## [WHAT IS BEING ASKED]
Which of the lines below contain the string "MarR"? Pull each one out of the data.

..........

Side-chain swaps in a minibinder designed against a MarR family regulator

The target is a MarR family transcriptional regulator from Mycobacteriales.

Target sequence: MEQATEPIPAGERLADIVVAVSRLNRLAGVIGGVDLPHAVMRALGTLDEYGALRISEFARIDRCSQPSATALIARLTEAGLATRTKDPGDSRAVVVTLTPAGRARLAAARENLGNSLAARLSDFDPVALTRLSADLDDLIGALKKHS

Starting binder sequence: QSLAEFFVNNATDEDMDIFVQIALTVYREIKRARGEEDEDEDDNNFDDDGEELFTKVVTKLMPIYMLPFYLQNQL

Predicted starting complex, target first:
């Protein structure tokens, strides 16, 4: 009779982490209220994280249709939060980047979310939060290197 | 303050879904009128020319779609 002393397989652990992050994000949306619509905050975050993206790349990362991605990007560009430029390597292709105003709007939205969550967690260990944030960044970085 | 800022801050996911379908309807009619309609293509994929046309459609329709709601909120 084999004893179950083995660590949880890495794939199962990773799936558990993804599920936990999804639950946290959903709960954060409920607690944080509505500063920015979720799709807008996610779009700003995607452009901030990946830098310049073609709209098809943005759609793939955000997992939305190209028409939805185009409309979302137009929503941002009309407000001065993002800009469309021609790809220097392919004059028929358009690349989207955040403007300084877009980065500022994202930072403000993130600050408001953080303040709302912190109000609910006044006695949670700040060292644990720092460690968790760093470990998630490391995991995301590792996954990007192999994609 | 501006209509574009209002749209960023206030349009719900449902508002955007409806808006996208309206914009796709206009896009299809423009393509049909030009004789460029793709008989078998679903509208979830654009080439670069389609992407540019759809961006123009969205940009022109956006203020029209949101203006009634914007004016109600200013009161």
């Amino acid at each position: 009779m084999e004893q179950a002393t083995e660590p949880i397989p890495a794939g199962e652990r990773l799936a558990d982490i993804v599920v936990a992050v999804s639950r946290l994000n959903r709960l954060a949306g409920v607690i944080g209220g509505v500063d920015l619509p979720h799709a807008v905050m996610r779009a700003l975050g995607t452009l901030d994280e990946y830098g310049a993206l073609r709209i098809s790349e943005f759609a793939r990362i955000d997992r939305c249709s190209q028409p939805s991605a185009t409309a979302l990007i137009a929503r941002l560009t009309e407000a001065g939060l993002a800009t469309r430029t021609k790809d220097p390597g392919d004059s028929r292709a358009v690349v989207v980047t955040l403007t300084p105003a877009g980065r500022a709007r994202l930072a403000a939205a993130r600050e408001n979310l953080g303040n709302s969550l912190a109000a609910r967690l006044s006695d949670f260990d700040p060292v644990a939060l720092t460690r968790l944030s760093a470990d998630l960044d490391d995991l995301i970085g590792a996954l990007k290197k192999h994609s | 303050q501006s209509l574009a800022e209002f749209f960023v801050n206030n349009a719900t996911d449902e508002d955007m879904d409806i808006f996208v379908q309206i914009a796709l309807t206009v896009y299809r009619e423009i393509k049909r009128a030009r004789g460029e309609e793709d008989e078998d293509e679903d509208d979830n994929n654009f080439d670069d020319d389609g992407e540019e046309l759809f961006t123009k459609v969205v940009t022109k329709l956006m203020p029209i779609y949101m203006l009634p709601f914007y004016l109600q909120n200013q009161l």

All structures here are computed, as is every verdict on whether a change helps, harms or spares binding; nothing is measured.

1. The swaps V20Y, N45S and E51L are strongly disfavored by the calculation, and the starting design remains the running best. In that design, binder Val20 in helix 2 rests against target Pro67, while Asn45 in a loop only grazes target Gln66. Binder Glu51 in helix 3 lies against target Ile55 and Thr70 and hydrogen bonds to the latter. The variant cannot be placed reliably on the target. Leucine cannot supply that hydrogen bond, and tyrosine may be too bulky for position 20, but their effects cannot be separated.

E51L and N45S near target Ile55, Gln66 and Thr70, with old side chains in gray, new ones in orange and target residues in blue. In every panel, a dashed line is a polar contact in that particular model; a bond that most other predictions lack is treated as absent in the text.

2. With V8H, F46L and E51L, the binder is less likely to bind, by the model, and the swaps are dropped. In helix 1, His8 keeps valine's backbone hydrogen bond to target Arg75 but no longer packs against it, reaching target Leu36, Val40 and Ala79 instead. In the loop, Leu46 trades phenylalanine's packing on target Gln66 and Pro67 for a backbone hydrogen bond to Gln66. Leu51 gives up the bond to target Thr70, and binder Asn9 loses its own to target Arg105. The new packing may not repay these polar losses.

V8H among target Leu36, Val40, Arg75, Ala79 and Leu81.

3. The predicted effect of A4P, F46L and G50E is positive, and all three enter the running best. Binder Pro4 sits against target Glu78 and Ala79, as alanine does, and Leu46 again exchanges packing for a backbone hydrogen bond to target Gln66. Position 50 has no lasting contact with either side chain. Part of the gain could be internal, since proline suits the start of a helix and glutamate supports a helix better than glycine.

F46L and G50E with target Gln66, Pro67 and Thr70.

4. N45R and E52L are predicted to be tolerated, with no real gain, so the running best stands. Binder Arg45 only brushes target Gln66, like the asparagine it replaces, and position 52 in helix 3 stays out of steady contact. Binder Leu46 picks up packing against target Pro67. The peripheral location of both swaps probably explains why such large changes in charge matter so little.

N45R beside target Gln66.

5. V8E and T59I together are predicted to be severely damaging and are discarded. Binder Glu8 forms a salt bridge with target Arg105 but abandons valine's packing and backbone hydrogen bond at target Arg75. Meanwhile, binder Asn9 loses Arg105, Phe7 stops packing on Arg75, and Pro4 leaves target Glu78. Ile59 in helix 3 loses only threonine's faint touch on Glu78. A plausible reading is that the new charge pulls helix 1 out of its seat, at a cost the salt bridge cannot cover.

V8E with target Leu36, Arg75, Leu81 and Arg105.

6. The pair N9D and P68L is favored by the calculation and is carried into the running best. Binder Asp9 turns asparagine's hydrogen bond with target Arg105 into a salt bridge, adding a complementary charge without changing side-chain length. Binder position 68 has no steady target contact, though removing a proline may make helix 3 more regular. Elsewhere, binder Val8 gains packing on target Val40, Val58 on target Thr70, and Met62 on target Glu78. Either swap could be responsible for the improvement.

..........

## [YOUR RESPONSE]
Side-chain swaps in a minibinder designed against a MarR family regulator
The target is a MarR family transcriptional regulator from Mycobacteriales.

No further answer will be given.